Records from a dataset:
○ ○ ○ ○ ○ ○ ○
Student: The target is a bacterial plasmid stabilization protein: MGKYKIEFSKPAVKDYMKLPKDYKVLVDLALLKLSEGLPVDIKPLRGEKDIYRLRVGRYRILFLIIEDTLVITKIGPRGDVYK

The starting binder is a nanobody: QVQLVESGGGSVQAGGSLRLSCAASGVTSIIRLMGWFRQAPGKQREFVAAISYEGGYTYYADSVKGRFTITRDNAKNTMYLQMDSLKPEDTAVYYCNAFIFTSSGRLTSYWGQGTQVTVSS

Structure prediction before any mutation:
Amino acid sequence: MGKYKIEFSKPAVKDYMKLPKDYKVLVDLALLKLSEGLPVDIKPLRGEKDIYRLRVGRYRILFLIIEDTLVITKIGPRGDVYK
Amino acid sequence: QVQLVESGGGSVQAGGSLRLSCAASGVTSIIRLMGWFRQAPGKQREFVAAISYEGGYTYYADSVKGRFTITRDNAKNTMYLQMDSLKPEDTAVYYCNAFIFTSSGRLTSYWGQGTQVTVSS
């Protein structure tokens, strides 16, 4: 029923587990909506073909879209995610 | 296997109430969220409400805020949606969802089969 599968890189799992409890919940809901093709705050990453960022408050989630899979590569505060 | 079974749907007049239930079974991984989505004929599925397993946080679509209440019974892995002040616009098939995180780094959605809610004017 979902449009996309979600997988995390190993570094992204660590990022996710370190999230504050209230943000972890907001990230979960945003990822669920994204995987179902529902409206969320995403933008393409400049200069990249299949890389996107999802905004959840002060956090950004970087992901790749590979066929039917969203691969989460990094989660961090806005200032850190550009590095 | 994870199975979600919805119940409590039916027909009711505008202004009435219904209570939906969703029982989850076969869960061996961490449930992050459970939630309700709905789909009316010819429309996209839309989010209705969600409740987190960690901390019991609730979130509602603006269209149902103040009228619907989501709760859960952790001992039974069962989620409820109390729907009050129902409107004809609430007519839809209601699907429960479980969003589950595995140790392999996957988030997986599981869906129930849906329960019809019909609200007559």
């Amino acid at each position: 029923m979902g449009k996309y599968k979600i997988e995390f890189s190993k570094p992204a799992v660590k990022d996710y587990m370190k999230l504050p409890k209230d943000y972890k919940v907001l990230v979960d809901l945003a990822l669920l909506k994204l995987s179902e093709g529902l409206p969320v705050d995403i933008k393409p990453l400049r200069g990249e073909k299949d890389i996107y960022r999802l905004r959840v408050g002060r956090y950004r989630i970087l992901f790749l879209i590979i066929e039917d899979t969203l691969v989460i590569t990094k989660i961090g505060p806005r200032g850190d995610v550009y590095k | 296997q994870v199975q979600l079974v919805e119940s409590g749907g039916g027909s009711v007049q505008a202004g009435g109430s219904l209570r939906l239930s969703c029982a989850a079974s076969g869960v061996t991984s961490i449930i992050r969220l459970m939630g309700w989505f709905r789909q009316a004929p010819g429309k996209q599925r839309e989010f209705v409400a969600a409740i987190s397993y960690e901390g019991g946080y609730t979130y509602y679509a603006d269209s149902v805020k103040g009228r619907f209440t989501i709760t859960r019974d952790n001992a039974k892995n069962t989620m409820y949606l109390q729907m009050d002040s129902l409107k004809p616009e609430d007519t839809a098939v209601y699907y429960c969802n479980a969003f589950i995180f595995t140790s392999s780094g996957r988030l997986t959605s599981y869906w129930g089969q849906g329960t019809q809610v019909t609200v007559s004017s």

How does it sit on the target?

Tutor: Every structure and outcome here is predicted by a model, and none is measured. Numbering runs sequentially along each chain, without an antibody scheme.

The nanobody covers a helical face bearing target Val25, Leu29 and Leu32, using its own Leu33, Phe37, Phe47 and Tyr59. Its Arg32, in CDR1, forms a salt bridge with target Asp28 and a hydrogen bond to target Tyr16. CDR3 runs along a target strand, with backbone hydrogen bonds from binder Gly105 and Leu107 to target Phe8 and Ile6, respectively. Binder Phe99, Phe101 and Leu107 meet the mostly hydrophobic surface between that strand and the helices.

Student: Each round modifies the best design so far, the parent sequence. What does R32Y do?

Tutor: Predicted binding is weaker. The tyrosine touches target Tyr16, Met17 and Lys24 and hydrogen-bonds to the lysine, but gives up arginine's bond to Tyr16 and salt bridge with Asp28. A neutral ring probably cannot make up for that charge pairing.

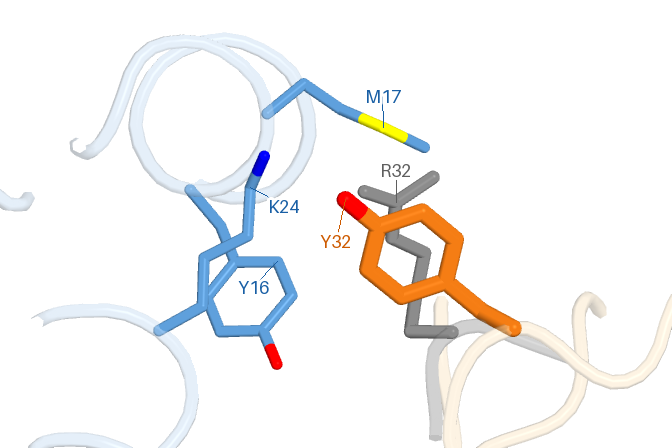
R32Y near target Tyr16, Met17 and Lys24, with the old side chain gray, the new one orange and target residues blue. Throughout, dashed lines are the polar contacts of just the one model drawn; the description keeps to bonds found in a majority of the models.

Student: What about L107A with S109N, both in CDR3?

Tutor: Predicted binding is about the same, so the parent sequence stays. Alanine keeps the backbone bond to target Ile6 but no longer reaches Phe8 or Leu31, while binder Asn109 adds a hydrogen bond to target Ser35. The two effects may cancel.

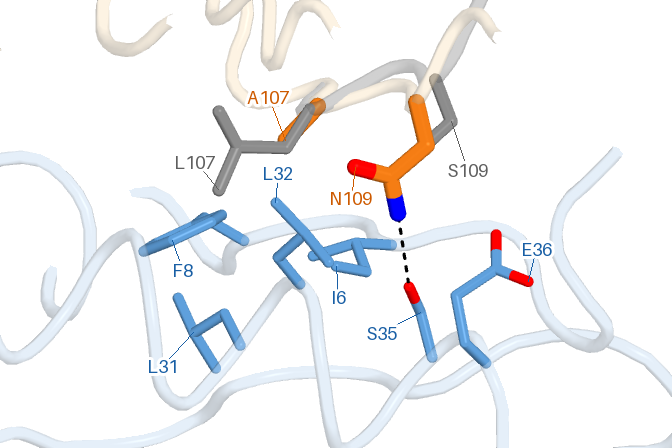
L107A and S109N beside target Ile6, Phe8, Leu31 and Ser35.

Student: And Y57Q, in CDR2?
○ ○ ○ ○ ○ ○ ○
• Problem details:
Filter the entries down to the lines containing "nanobody". Copy each of those lines.

• Solution to the exercise:
The starting binder is a nanobody: QVQLVESGGGSVQAGGSLRLSCAASGVTSIIRLMGWFRQAPGKQREFVAAISYEGGYTYYADSVKGRFTITRDNAKNTMYLQMDSLKPEDTAVYYCNAFIFTSSGRLTSYWGQGTQVTVSS
The nanobody covers a helical face bearing target Val25, Leu29 and Leu32, using its own Leu33, Phe37, Phe47 and Tyr59. Its Arg32, in CDR1, forms a salt bridge with target Asp28 and a hydrogen bond to target Tyr16. CDR3 runs along a target strand, with backbone hydrogen bonds from binder Gly105 and Leu107 to target Phe8 and Ile6, respectively. Binder Phe99, Phe101 and Leu107 meet the mostly hydrophobic surface between that strand and the helices.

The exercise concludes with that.